* _PROBLEM DETAILS_
Pictures stay out of the copy. Retype exactly the lines below from the one with "Y9K and Y10F" through the one with "F52Y facing target".

* _EXTRACTED INFORMATION_
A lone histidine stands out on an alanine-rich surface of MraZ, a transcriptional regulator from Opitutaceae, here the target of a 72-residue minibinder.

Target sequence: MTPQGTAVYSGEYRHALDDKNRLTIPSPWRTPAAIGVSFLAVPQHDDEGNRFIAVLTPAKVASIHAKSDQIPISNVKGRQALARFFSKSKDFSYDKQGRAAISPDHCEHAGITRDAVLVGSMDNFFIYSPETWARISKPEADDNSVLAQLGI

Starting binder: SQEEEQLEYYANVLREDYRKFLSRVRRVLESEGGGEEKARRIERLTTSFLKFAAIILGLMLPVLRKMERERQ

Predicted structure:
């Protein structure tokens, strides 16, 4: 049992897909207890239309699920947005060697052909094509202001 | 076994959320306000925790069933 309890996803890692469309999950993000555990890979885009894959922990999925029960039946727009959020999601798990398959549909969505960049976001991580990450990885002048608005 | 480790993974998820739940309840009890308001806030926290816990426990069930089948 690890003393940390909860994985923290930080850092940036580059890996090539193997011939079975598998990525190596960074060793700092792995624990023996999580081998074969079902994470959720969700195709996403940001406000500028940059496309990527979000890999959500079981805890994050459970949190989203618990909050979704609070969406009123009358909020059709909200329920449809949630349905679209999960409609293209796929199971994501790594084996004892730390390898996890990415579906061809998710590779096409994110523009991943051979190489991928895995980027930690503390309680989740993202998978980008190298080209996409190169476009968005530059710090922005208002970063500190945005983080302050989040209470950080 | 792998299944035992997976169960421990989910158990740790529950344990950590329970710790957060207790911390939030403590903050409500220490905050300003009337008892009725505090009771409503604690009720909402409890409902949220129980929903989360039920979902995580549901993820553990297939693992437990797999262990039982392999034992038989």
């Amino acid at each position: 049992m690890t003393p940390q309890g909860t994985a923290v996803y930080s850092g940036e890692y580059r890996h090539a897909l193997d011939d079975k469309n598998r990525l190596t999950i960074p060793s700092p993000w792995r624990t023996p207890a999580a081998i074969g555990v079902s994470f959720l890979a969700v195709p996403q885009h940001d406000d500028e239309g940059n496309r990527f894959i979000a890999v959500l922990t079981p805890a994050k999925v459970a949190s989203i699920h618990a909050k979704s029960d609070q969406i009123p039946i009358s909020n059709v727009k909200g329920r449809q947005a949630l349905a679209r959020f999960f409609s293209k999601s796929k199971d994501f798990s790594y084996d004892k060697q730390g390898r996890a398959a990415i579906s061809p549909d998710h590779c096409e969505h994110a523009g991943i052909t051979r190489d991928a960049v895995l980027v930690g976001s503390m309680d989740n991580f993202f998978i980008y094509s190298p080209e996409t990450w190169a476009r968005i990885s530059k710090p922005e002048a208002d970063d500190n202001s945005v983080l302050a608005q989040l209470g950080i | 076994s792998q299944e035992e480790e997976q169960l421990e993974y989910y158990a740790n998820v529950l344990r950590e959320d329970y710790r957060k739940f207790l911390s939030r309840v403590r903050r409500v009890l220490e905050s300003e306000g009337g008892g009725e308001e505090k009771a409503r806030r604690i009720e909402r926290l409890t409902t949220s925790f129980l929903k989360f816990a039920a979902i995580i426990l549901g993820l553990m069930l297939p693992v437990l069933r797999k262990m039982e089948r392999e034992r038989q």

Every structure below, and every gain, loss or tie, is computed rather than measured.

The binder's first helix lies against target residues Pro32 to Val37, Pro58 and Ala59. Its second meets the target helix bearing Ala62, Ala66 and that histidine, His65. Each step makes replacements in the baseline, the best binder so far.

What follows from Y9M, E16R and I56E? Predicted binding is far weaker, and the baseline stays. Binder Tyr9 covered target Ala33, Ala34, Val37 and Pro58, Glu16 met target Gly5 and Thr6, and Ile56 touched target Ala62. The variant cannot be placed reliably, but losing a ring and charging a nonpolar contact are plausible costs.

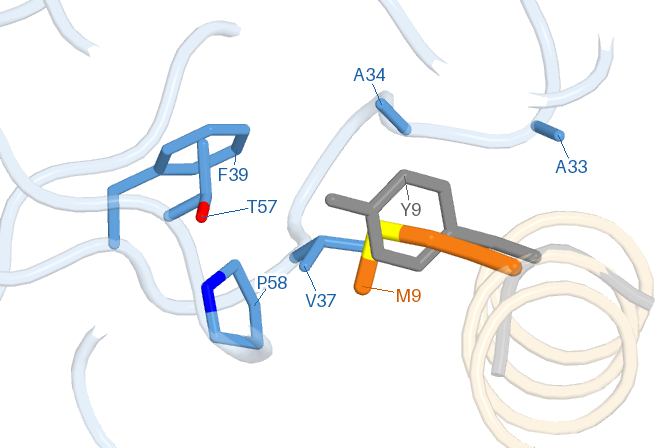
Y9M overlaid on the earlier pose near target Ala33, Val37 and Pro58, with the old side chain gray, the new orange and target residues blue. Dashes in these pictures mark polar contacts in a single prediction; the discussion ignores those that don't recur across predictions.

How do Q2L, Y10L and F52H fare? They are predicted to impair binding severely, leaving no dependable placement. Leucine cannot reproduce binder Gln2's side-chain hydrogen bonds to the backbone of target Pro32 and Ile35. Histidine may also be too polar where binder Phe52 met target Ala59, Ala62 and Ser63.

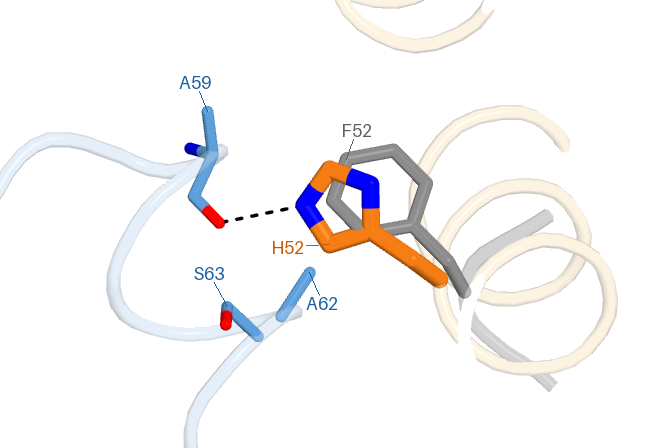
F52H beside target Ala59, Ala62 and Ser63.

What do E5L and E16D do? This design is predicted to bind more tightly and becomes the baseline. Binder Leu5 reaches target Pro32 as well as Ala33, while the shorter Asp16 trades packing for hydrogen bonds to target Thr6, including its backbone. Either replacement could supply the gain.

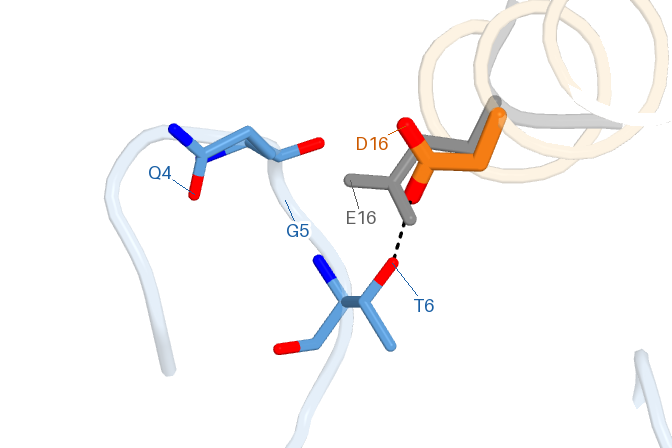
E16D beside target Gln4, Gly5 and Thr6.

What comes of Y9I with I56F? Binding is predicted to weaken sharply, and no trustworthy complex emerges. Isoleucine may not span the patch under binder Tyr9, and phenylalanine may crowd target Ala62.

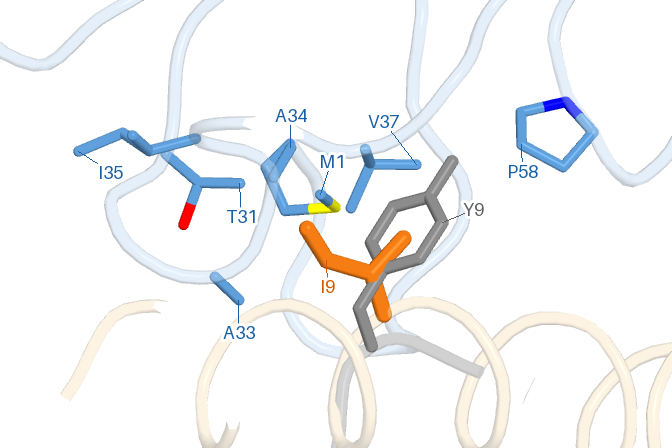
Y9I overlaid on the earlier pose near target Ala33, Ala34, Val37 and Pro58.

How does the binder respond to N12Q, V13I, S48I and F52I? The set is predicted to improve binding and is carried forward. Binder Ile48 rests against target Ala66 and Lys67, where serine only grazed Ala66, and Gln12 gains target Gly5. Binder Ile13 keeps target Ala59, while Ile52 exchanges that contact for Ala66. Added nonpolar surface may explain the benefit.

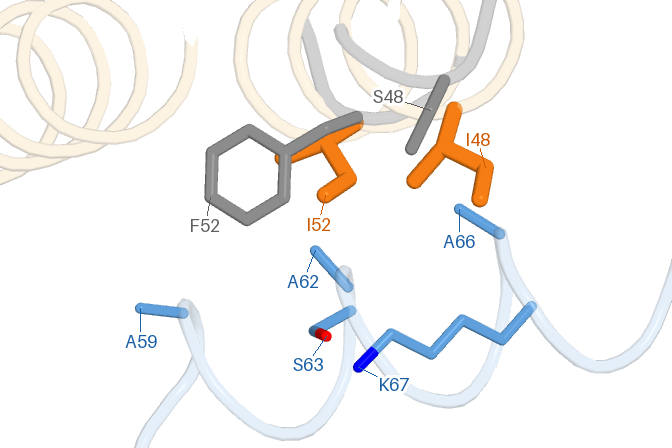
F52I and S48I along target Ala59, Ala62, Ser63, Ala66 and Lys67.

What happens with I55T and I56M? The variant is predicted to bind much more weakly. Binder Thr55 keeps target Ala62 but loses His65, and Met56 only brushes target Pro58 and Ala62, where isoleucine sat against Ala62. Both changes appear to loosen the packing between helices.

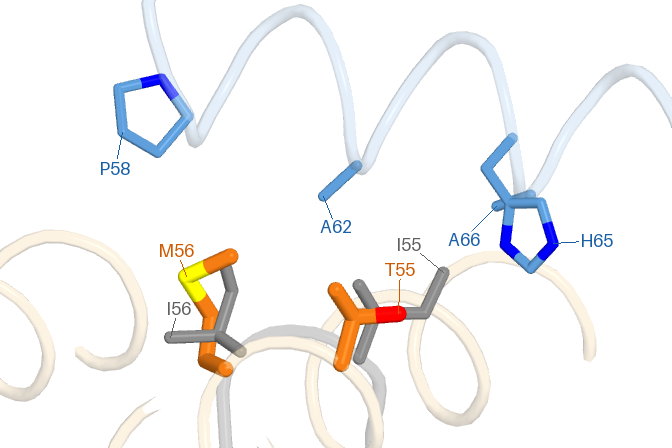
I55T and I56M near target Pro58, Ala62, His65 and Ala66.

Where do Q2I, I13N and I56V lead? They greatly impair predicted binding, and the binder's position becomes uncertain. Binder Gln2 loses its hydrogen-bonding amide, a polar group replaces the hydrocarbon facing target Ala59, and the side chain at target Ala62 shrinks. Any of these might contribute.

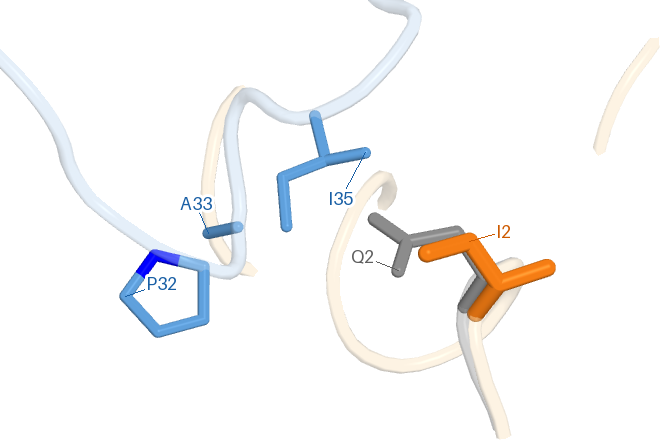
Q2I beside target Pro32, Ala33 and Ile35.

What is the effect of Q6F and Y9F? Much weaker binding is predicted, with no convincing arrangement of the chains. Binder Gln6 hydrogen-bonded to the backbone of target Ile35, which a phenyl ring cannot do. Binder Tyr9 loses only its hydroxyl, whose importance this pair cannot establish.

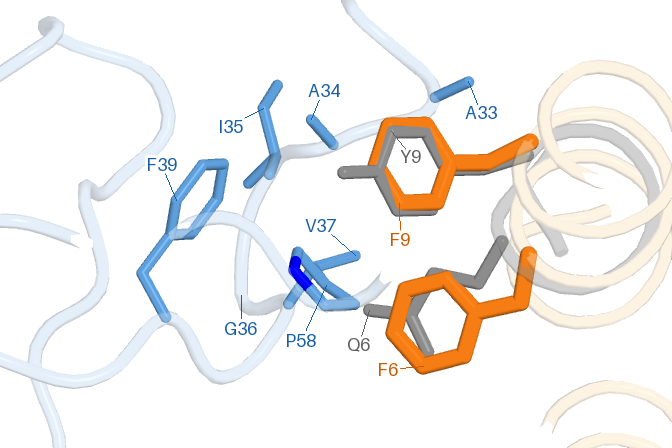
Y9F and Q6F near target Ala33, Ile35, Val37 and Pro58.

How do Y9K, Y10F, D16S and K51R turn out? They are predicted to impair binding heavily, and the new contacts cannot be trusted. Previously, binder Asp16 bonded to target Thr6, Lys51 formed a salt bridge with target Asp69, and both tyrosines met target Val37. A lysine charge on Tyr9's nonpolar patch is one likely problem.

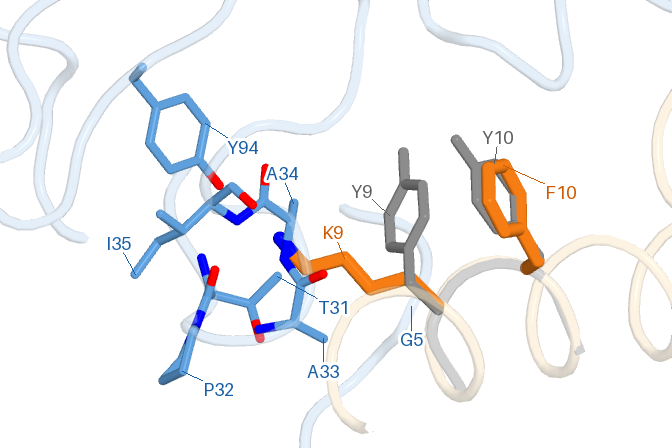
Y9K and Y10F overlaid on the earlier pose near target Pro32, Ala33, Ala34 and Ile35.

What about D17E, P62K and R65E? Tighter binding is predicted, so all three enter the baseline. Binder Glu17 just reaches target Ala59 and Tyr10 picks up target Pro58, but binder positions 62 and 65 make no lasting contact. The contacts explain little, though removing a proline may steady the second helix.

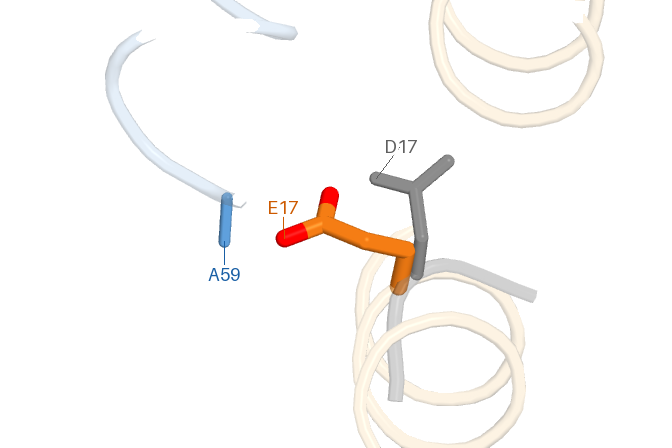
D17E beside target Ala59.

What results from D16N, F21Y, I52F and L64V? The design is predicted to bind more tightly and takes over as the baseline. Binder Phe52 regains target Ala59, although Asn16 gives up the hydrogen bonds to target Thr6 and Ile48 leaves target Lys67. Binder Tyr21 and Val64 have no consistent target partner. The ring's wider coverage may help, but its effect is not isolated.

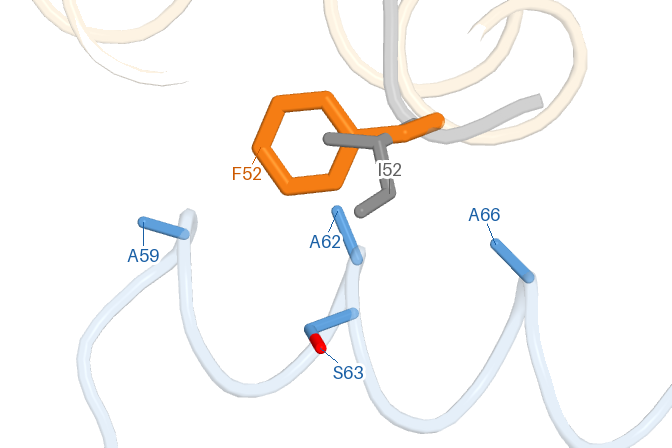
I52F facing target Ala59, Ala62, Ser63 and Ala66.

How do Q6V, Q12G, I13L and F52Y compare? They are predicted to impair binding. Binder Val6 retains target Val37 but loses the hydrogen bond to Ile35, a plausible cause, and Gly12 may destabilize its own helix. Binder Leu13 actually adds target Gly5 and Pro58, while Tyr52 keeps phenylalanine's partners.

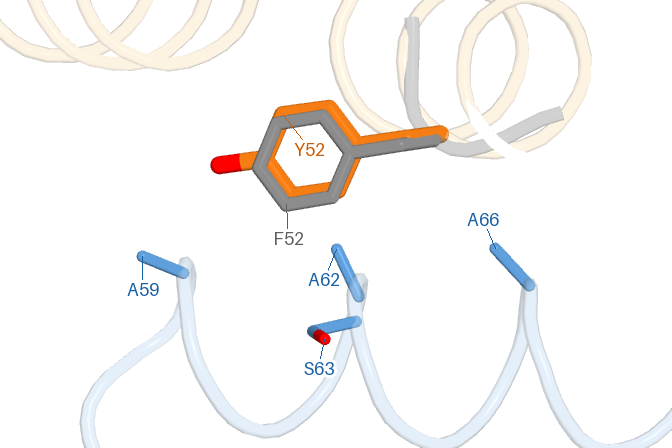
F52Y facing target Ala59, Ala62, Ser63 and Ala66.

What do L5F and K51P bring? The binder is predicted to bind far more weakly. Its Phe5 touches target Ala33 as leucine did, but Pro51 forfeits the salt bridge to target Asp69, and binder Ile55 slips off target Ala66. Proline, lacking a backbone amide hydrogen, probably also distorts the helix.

* _RESPONSE FOR THIS EXERCISE_
Y9K and Y10F overlaid on the earlier pose near target Pro32, Ala33, Ala34 and Ile35.

What about D17E, P62K and R65E? Tighter binding is predicted, so all three enter the baseline. Binder Glu17 just reaches target Ala59 and Tyr10 picks up target Pro58, but binder positions 62 and 65 make no lasting contact. The contacts explain little, though removing a proline may steady the second helix.

D17E beside target Ala59.

What results from D16N, F21Y, I52F and L64V? The design is predicted to bind more tightly and takes over as the baseline. Binder Phe52 regains target Ala59, although Asn16 gives up the hydrogen bonds to target Thr6 and Ile48 leaves target Lys67. Binder Tyr21 and Val64 have no consistent target partner. The ring's wider coverage may help, but its effect is not isolated.

I52F facing target Ala59, Ala62, Ser63 and Ala66.

How do Q6V, Q12G, I13L and F52Y compare? They are predicted to impair binding. Binder Val6 retains target Val37 but loses the hydrogen bond to Ile35, a plausible cause, and Gly12 may destabilize its own helix. Binder Leu13 actually adds target Gly5 and Pro58, while Tyr52 keeps phenylalanine's partners.

F52Y facing target Ala59, Ala62, Ser63 and Ala66.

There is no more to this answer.